При этом Китай носил под одеждой крестик, а свою машину украшал всевозможными иконками. Димон же не отличался подобной набожностью. Заприметив черную кошку, выбравшуюся из кустов сирени, чтобы пересечь им дорогу, он ухватил Джокера за локоть.
— Погоди-ка. Давай обойдем, а то не будет удачи.
— И то так, — согласился Китай, соображая про себя, что будет уместней в данном случае: перекреститься или сплюнуть трижды через левое плечо.
Джокер обернулся и внимательно посмотрел на Димона.
— Ты че? — спросил он. — Кошары боишься?
— Судьбу испытывать не хочу.
Кошка села и выжидательно уставилась на людей, наслаждаясь их замешательством.
— А ты, Китай? — спросил Джокер. — Тоже очкуешь?
— Я в приметы не верю. Но черная кошка не к добру.
Дав такой ответ, Китай даже не заметил, что обе фразы полностью противоречат друг другу. В его сознании не случалось внутренних конфликтов. Он жил просто и ясно.
Джокер перевел взгляд на черную бестию, продолжающую наблюдать за ними. Если бы она просто потрусила дальше по своим кладбищенским делам, можно было бы забыть о ее существовании. Но кошка сидела на месте, тараща свои наглые глазищи. Джокер же терпеть не мог пристальных взглядов и тех, кто отваживался смотреть ему прямо в глаза. Даже если это была маленькая четвероногая зверушка.

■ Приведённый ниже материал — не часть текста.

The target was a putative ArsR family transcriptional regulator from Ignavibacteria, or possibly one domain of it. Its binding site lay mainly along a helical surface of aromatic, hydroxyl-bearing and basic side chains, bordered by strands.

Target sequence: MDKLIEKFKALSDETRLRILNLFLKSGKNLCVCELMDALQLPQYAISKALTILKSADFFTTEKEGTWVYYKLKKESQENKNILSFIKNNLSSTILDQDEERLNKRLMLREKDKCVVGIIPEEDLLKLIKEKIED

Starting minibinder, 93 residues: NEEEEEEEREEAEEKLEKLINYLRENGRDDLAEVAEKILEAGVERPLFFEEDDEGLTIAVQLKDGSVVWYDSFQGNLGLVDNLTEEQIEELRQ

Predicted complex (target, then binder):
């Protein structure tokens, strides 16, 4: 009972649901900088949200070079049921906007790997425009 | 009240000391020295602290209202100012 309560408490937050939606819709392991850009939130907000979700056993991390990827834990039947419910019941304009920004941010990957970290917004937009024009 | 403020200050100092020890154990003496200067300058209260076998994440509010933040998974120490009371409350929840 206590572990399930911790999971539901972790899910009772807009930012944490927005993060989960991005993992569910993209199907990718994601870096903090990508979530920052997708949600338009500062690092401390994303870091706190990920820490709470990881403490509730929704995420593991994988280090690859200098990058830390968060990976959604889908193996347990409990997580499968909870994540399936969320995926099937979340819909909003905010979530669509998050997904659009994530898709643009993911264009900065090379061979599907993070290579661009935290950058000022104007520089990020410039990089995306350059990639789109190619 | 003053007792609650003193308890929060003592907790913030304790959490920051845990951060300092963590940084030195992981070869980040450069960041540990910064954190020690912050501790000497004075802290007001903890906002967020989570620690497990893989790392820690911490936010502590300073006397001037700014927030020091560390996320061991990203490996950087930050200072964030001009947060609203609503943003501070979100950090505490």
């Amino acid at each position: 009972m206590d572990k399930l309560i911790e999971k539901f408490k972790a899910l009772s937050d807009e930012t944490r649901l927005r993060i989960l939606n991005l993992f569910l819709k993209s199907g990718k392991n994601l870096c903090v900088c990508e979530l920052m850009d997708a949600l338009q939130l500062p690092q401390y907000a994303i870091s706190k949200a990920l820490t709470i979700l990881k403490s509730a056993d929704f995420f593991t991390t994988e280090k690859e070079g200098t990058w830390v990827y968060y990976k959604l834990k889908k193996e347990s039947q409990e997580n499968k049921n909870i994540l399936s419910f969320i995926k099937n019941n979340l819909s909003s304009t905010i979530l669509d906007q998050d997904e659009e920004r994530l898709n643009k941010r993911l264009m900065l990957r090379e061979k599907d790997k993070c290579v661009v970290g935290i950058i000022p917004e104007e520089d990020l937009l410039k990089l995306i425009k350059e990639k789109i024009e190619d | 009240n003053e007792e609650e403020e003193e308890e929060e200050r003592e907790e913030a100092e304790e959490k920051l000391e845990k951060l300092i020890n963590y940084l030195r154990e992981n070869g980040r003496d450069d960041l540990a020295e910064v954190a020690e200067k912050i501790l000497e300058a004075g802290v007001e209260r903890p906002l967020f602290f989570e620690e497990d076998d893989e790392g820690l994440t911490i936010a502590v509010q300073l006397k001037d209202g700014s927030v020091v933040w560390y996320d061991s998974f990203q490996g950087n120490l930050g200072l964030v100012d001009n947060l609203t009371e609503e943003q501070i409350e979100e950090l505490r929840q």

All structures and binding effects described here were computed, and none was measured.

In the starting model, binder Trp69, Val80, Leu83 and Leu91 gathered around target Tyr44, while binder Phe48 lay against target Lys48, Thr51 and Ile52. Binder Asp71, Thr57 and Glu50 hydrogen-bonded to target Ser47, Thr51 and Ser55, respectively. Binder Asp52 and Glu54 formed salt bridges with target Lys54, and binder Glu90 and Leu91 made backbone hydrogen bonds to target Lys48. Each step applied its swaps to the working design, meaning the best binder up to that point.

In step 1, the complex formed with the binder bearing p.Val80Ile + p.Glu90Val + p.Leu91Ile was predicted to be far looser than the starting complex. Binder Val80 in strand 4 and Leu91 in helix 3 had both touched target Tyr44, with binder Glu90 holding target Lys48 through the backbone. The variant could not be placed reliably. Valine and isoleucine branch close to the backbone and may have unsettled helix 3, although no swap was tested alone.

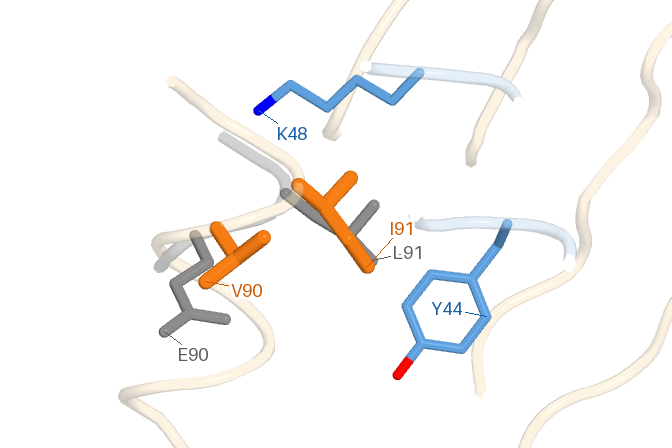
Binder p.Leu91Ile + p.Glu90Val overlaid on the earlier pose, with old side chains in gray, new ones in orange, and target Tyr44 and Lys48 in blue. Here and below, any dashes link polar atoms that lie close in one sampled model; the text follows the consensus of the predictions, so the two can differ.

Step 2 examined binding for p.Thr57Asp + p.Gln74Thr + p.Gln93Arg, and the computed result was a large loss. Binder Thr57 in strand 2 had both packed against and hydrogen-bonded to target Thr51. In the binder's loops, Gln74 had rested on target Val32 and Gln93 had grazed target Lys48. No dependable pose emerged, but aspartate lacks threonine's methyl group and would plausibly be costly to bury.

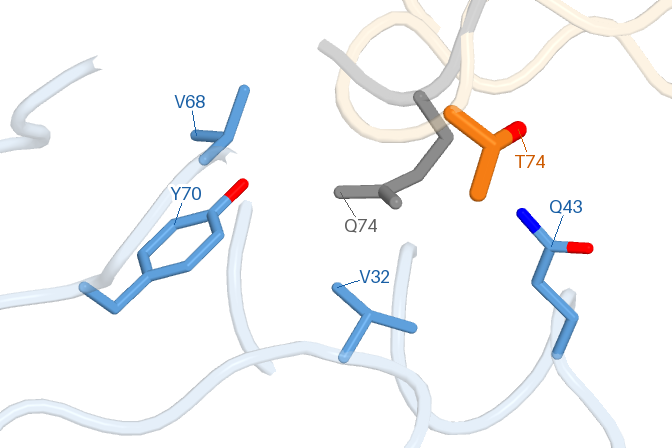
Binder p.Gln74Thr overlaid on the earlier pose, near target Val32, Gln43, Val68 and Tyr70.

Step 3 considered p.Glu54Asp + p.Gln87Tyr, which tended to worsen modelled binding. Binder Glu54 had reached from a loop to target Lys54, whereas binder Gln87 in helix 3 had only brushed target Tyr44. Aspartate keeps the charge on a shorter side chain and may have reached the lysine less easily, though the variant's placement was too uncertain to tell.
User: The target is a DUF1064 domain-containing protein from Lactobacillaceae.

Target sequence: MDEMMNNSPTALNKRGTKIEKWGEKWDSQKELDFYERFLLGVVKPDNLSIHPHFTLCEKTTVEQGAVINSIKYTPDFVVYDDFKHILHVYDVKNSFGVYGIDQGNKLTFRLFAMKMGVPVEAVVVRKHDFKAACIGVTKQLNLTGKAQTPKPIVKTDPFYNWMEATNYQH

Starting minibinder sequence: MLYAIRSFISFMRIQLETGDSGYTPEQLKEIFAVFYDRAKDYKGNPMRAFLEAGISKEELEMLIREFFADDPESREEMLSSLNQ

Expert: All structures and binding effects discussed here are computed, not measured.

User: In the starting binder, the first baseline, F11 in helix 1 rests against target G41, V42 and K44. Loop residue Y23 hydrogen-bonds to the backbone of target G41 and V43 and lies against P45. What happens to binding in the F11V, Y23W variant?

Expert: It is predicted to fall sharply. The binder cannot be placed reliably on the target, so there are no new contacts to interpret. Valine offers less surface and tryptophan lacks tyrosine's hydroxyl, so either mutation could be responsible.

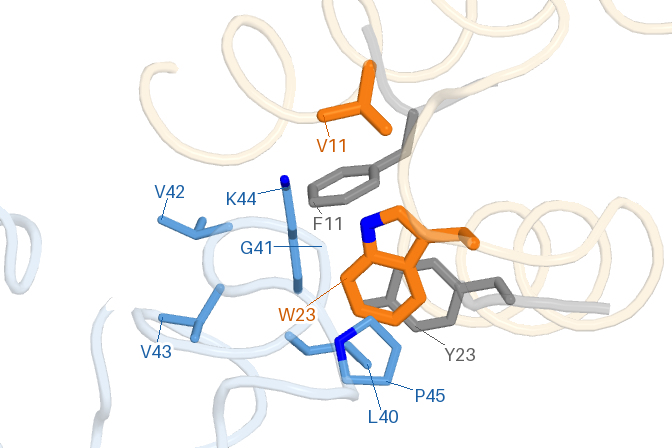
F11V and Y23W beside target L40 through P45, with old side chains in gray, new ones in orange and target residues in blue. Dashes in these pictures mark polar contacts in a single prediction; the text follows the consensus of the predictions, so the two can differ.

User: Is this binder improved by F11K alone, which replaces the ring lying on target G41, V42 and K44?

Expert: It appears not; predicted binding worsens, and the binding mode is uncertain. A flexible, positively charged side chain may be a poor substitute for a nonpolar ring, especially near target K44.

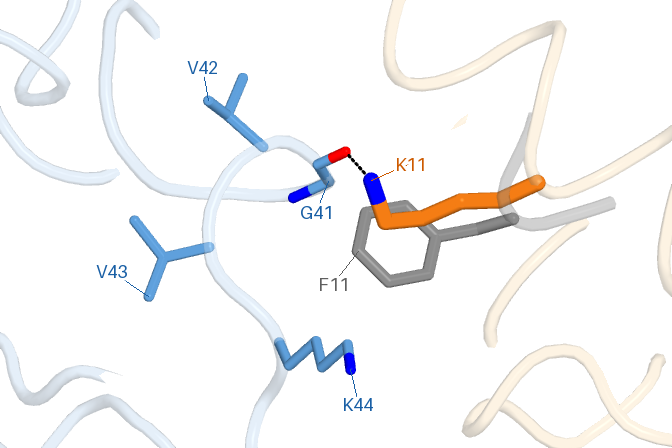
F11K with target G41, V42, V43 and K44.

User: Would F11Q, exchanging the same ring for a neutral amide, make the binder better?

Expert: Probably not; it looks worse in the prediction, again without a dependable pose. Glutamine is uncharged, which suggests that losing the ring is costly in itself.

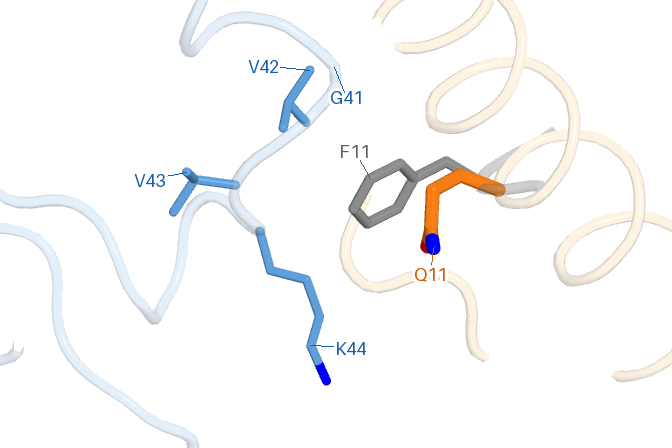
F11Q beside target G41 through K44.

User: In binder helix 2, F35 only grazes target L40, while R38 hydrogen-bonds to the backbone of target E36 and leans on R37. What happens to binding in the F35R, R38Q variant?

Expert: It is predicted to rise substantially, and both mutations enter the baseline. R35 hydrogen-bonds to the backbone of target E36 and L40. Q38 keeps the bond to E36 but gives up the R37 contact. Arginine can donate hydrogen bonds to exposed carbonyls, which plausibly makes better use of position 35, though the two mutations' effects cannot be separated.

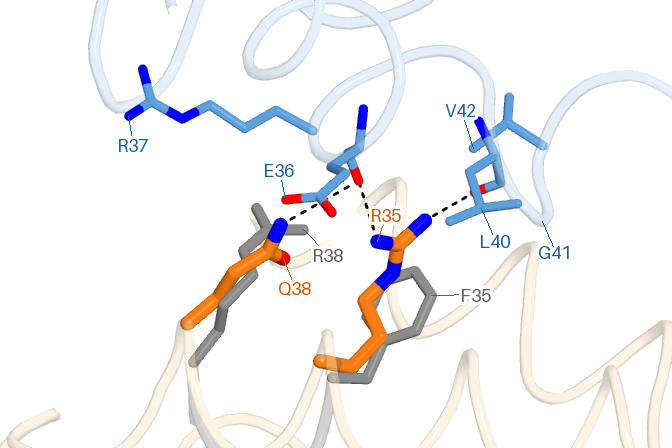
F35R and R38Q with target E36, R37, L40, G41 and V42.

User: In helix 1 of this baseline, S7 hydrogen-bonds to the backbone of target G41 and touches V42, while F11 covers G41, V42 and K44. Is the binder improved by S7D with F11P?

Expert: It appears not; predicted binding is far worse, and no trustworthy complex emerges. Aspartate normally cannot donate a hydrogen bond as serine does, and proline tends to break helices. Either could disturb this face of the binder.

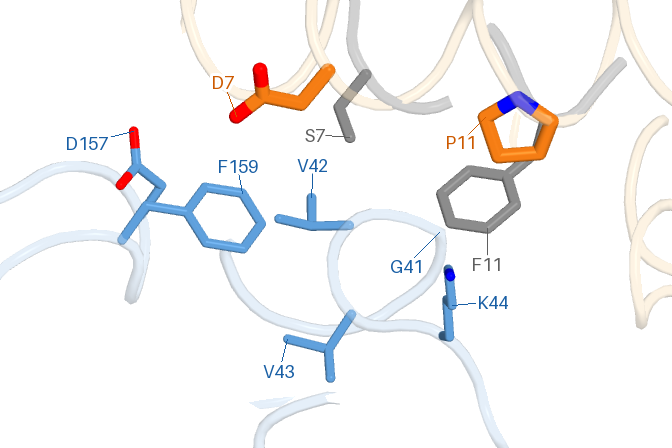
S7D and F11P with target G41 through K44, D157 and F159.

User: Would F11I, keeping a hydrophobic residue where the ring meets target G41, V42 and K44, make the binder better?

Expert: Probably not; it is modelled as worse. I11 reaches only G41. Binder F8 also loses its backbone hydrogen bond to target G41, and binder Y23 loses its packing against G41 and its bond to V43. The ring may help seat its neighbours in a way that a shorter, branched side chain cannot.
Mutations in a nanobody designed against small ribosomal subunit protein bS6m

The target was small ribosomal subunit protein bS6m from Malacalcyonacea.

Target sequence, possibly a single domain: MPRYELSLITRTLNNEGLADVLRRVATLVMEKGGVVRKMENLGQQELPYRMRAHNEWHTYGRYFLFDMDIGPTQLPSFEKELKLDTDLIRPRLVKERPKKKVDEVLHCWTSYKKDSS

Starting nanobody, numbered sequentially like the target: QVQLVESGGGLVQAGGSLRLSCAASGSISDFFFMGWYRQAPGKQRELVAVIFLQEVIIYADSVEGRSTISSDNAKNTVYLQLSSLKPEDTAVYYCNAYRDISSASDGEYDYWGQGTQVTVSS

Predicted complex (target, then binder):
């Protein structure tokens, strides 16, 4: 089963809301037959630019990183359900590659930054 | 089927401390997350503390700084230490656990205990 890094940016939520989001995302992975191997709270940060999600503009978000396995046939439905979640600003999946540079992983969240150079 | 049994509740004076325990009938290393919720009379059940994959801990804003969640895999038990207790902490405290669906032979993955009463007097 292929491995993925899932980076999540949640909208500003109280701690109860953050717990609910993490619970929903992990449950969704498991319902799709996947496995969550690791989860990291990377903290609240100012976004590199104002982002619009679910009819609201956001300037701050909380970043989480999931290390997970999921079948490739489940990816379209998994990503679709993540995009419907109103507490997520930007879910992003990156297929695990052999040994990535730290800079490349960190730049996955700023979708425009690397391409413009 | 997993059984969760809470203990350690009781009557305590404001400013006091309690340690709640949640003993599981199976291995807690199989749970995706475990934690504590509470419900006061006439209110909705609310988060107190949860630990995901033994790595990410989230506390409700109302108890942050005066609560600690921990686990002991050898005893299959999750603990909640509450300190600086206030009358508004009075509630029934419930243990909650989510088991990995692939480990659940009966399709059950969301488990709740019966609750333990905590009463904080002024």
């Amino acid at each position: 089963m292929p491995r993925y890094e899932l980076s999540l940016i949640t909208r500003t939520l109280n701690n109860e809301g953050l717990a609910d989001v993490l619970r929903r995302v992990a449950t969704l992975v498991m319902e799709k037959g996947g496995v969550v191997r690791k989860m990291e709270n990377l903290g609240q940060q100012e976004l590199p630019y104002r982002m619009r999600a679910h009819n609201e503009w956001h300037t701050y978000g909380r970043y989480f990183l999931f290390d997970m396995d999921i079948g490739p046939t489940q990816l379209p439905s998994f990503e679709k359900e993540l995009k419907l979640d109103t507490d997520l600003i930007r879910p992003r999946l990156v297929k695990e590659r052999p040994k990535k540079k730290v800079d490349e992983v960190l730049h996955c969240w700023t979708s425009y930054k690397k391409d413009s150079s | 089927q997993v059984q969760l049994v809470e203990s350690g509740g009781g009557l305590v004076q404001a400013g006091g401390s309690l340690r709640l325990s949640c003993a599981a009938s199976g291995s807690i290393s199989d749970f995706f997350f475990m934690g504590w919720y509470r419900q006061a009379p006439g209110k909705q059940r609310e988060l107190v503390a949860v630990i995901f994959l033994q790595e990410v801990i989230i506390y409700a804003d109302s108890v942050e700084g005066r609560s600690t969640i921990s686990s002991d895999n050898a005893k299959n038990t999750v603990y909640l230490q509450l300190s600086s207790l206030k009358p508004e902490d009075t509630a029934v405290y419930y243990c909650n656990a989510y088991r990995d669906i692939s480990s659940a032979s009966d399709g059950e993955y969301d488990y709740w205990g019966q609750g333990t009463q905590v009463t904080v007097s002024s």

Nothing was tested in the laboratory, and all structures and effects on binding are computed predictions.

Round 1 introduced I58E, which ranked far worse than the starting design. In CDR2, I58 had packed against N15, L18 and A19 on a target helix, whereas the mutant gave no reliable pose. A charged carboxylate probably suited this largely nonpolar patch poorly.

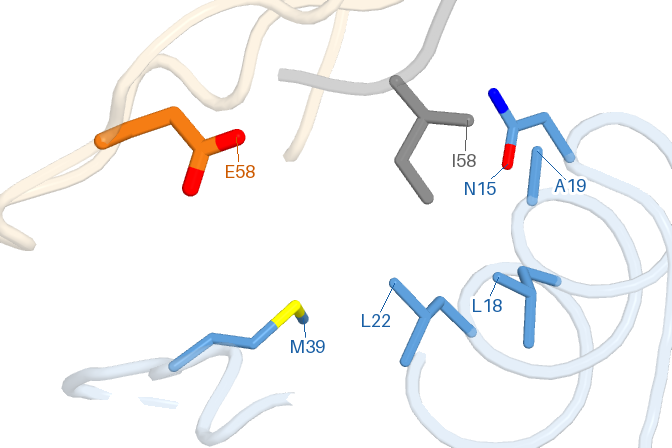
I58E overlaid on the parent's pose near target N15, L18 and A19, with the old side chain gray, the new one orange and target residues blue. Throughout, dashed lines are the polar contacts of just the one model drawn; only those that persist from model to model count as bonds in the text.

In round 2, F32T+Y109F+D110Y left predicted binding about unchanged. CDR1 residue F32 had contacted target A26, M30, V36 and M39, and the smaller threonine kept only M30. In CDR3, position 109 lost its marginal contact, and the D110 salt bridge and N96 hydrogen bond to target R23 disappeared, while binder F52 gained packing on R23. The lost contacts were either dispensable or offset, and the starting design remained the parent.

— Тут вбок дорожка ведет, — подсказал Димон, переступая с ноги на ногу.
— Тихо. Спугнешь гадину. — Опустившись на корточки, Джокер растянул губы в притворно ласковой улыбке и позвал: — Кис-кис-кис, иди сюда. О! Видишь, что у меня есть?
Он развернул и положил перед собой на землю маленькую вафельку, какую обычно дают к кофе постоянным посетителям в «Макдональдсе».
Кошка, чуя подвох, напружинилась, готовая пуститься наутек, но ее подвела собственная отвага и чрезмерная уверенность в человеческой робости, которую обычно испытывали люди при встрече с ней. Раздумывая, как ей поступить, она стала внимательнее присматриваться к зовущему ее человеку. В этом-то и крылась ее главная ошибка. Его глаза, в отличие от голоса, были не ласково-манящими, а настойчивыми и требовательными. Стоило задержать на них взгляд, как они превратились в две черные дыры с мерцающими в глубине безумными искорками. О, это были страшные, завораживающие глаза! Смотреть в них хотелось до головокружения, как в пропасть.